## Work required
Pictures aside, repeat every entry exactly.

Data entries:
..........

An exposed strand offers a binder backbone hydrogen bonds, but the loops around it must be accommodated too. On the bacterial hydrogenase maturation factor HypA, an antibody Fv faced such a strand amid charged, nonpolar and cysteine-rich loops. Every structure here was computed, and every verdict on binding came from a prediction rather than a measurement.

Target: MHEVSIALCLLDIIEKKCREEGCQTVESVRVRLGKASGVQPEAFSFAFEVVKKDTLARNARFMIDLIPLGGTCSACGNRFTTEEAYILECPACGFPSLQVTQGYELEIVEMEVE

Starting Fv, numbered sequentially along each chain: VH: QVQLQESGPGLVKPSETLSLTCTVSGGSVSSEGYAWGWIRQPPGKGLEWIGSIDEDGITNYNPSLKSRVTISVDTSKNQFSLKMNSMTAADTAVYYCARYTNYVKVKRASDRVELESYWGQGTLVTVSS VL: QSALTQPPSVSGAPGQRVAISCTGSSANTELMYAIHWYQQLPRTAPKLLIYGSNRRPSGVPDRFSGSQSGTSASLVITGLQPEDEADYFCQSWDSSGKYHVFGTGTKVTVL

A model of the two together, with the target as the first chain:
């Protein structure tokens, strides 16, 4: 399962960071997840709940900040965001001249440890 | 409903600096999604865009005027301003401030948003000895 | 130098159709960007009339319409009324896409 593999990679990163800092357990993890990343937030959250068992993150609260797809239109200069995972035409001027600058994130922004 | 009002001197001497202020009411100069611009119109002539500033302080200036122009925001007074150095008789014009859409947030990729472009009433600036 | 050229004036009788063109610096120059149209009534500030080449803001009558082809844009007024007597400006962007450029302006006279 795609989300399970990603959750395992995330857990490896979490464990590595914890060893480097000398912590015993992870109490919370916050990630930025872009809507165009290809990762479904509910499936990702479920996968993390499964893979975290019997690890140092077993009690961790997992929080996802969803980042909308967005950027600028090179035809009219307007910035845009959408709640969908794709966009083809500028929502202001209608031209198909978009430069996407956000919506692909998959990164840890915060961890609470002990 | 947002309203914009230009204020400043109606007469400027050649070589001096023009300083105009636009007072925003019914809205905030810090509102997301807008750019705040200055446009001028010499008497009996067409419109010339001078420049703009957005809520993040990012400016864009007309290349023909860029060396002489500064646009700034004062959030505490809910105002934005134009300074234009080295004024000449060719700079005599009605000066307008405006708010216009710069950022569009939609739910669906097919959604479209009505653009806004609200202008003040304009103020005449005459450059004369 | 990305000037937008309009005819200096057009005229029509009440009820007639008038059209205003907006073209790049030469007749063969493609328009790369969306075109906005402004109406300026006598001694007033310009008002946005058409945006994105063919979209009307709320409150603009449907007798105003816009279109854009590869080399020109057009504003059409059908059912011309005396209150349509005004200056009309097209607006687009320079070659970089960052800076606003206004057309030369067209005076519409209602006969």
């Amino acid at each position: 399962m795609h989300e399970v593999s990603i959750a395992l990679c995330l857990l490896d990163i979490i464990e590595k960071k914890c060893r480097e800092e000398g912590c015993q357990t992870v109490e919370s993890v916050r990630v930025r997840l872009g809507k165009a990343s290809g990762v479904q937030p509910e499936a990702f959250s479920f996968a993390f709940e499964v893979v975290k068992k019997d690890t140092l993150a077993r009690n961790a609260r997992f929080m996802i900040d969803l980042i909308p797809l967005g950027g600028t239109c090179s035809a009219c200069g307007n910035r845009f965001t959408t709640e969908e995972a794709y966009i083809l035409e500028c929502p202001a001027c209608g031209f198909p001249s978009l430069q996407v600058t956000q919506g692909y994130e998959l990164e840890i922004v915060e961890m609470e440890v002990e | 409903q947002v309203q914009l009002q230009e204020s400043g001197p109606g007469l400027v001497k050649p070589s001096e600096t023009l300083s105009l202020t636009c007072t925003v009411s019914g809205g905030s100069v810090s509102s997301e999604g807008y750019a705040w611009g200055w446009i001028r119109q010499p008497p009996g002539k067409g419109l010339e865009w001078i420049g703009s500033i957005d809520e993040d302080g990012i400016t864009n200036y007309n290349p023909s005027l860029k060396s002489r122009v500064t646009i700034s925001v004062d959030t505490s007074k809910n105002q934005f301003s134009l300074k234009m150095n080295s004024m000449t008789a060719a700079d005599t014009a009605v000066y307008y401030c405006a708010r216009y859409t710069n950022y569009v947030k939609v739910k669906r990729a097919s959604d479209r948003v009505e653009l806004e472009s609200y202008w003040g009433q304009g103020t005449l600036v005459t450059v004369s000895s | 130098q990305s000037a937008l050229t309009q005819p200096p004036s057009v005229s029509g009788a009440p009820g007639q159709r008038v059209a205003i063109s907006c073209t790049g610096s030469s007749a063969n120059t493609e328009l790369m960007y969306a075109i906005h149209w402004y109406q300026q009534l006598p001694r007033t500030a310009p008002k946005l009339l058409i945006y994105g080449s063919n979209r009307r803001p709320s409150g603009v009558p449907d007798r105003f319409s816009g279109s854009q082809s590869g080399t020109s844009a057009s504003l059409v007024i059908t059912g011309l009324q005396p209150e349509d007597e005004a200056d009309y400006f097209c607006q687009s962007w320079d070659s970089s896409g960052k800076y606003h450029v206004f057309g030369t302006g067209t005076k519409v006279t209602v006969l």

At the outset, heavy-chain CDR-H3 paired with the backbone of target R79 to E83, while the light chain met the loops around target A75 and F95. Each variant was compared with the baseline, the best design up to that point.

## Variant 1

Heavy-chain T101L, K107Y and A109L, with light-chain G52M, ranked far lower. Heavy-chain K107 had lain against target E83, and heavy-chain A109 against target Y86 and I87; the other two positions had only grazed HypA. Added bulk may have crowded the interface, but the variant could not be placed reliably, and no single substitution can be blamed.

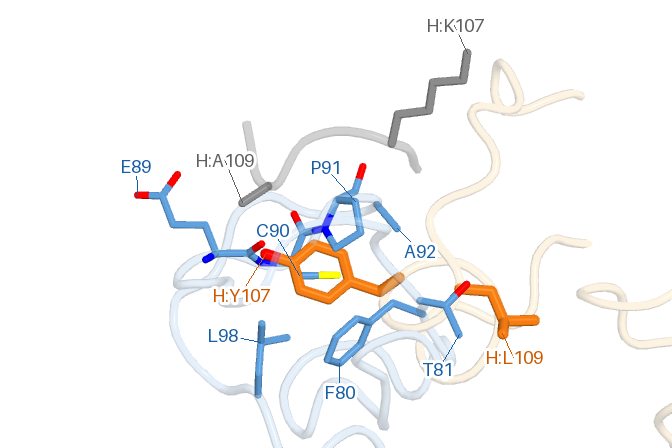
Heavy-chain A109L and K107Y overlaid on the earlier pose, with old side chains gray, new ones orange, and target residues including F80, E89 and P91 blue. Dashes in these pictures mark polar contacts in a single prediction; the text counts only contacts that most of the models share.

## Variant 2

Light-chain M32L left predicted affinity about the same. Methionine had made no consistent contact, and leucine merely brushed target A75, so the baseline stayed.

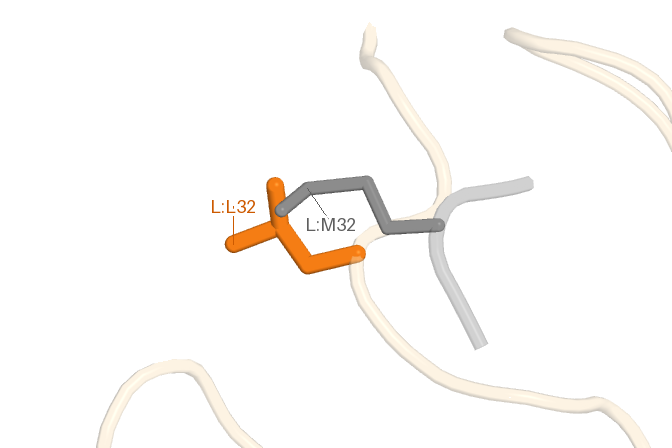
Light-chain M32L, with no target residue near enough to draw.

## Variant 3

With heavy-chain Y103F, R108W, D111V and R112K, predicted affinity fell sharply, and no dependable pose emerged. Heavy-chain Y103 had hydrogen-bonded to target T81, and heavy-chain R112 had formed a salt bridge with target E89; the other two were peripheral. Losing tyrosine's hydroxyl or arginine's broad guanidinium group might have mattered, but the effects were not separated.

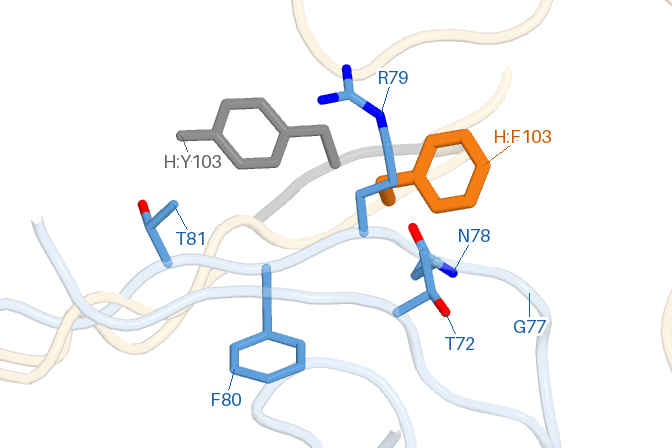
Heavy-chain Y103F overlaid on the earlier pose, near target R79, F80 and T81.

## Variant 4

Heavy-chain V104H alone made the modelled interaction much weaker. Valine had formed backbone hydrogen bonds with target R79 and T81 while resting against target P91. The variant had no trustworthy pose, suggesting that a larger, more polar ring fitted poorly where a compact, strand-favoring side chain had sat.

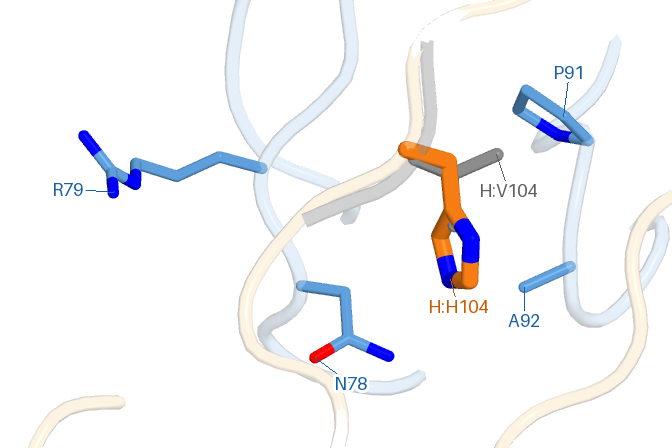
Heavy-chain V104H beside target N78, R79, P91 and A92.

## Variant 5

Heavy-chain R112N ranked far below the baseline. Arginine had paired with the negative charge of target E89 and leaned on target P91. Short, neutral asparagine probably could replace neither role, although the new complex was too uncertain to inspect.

..........

## Exercise output
An exposed strand offers a binder backbone hydrogen bonds, but the loops around it must be accommodated too. On the bacterial hydrogenase maturation factor HypA, an antibody Fv faced such a strand amid charged, nonpolar and cysteine-rich loops. Every structure here was computed, and every verdict on binding came from a prediction rather than a measurement.

Target: MHEVSIALCLLDIIEKKCREEGCQTVESVRVRLGKASGVQPEAFSFAFEVVKKDTLARNARFMIDLIPLGGTCSACGNRFTTEEAYILECPACGFPSLQVTQGYELEIVEMEVE

Starting Fv, numbered sequentially along each chain: VH: QVQLQESGPGLVKPSETLSLTCTVSGGSVSSEGYAWGWIRQPPGKGLEWIGSIDEDGITNYNPSLKSRVTISVDTSKNQFSLKMNSMTAADTAVYYCARYTNYVKVKRASDRVELESYWGQGTLVTVSS VL: QSALTQPPSVSGAPGQRVAISCTGSSANTELMYAIHWYQQLPRTAPKLLIYGSNRRPSGVPDRFSGSQSGTSASLVITGLQPEDEADYFCQSWDSSGKYHVFGTGTKVTVL

A model of the two together, with the target as the first chain:
């Protein structure tokens, strides 16, 4: 399962960071997840709940900040965001001249440890 | 409903600096999604865009005027301003401030948003000895 | 130098159709960007009339319409009324896409 593999990679990163800092357990993890990343937030959250068992993150609260797809239109200069995972035409001027600058994130922004 | 009002001197001497202020009411100069611009119109002539500033302080200036122009925001007074150095008789014009859409947030990729472009009433600036 | 050229004036009788063109610096120059149209009534500030080449803001009558082809844009007024007597400006962007450029302006006279 795609989300399970990603959750395992995330857990490896979490464990590595914890060893480097000398912590015993992870109490919370916050990630930025872009809507165009290809990762479904509910499936990702479920996968993390499964893979975290019997690890140092077993009690961790997992929080996802969803980042909308967005950027600028090179035809009219307007910035845009959408709640969908794709966009083809500028929502202001209608031209198909978009430069996407956000919506692909998959990164840890915060961890609470002990 | 947002309203914009230009204020400043109606007469400027050649070589001096023009300083105009636009007072925003019914809205905030810090509102997301807008750019705040200055446009001028010499008497009996067409419109010339001078420049703009957005809520993040990012400016864009007309290349023909860029060396002489500064646009700034004062959030505490809910105002934005134009300074234009080295004024000449060719700079005599009605000066307008405006708010216009710069950022569009939609739910669906097919959604479209009505653009806004609200202008003040304009103020005449005459450059004369 | 990305000037937008309009005819200096057009005229029509009440009820007639008038059209205003907006073209790049030469007749063969493609328009790369969306075109906005402004109406300026006598001694007033310009008002946005058409945006994105063919979209009307709320409150603009449907007798105003816009279109854009590869080399020109057009504003059409059908059912011309005396209150349509005004200056009309097209607006687009320079070659970089960052800076606003206004057309030369067209005076519409209602006969």
């Amino acid at each position: 399962m795609h989300e399970v593999s990603i959750a395992l990679c995330l857990l490896d990163i979490i464990e590595k960071k914890c060893r480097e800092e000398g912590c015993q357990t992870v109490e919370s993890v916050r990630v930025r997840l872009g809507k165009a990343s290809g990762v479904q937030p509910e499936a990702f959250s479920f996968a993390f709940e499964v893979v975290k068992k019997d690890t140092l993150a077993r009690n961790a609260r997992f929080m996802i900040d969803l980042i909308p797809l967005g950027g600028t239109c090179s035809a009219c200069g307007n910035r845009f965001t959408t709640e969908e995972a794709y966009i083809l035409e500028c929502p202001a001027c209608g031209f198909p001249s978009l430069q996407v600058t956000q919506g692909y994130e998959l990164e840890i922004v915060e961890m609470e440890v002990e | 409903q947002v309203q914009l009002q230009e204020s400043g001197p109606g007469l400027v001497k050649p070589s001096e600096t023009l300083s105009l202020t636009c007072t925003v009411s019914g809205g905030s100069v810090s509102s997301e999604g807008y750019a705040w611009g200055w446009i001028r119109q010499p008497p009996g002539k067409g419109l010339e865009w001078i420049g703009s500033i957005d809520e993040d302080g990012i400016t864009n200036y007309n290349p023909s005027l860029k060396s002489r122009v500064t646009i700034s925001v004062d959030t505490s007074k809910n105002q934005f301003s134009l300074k234009m150095n080295s004024m000449t008789a060719a700079d005599t014009a009605v000066y307008y401030c405006a708010r216009y859409t710069n950022y569009v947030k939609v739910k669906r990729a097919s959604d479209r948003v009505e653009l806004e472009s609200y202008w003040g009433q304009g103020t005449l600036v005459t450059v004369s000895s | 130098q990305s000037a937008l050229t309009q005819p200096p004036s057009v005229s029509g009788a009440p009820g007639q159709r008038v059209a205003i063109s907006c073209t790049g610096s030469s007749a063969n120059t493609e328009l790369m960007y969306a075109i906005h149209w402004y109406q300026q009534l006598p001694r007033t500030a310009p008002k946005l009339l058409i945006y994105g080449s063919n979209r009307r803001p709320s409150g603009v009558p449907d007798r105003f319409s816009g279109s854009q082809s590869g080399t020109s844009a057009s504003l059409v007024i059908t059912g011309l009324q005396p209150e349509d007597e005004a200056d009309y400006f097209c607006q687009s962007w320079d070659s970089s896409g960052k800076y606003h450029v206004f057309g030369t302006g067209t005076k519409v006279t209602v006969l």

At the outset, heavy-chain CDR-H3 paired with the backbone of target R79 to E83, while the light chain met the loops around target A75 and F95. Each variant was compared with the baseline, the best design up to that point.

## Variant 1

Heavy-chain T101L, K107Y and A109L, with light-chain G52M, ranked far lower. Heavy-chain K107 had lain against target E83, and heavy-chain A109 against target Y86 and I87; the other two positions had only grazed HypA. Added bulk may have crowded the interface, but the variant could not be placed reliably, and no single substitution can be blamed.

Heavy-chain A109L and K107Y overlaid on the earlier pose, with old side chains gray, new ones orange, and target residues including F80, E89 and P91 blue. Dashes in these pictures mark polar contacts in a single prediction; the text counts only contacts that most of the models share.

## Variant 2

Light-chain M32L left predicted affinity about the same. Methionine had made no consistent contact, and leucine merely brushed target A75, so the baseline stayed.

Light-chain M32L, with no target residue near enough to draw.

## Variant 3

With heavy-chain Y103F, R108W, D111V and R112K, predicted affinity fell sharply, and no dependable pose emerged. Heavy-chain Y103 had hydrogen-bonded to target T81, and heavy-chain R112 had formed a salt bridge with target E89; the other two were peripheral. Losing tyrosine's hydroxyl or arginine's broad guanidinium group might have mattered, but the effects were not separated.

Heavy-chain Y103F overlaid on the earlier pose, near target R79, F80 and T81.

## Variant 4

Heavy-chain V104H alone made the modelled interaction much weaker. Valine had formed backbone hydrogen bonds with target R79 and T81 while resting against target P91. The variant had no trustworthy pose, suggesting that a larger, more polar ring fitted poorly where a compact, strand-favoring side chain had sat.

Heavy-chain V104H beside target N78, R79, P91 and A92.

## Variant 5

Heavy-chain R112N ranked far below the baseline. Arginine had paired with the negative charge of target E89 and leaned on target P91. Short, neutral asparagine probably could replace neither role, although the new complex was too uncertain to inspect.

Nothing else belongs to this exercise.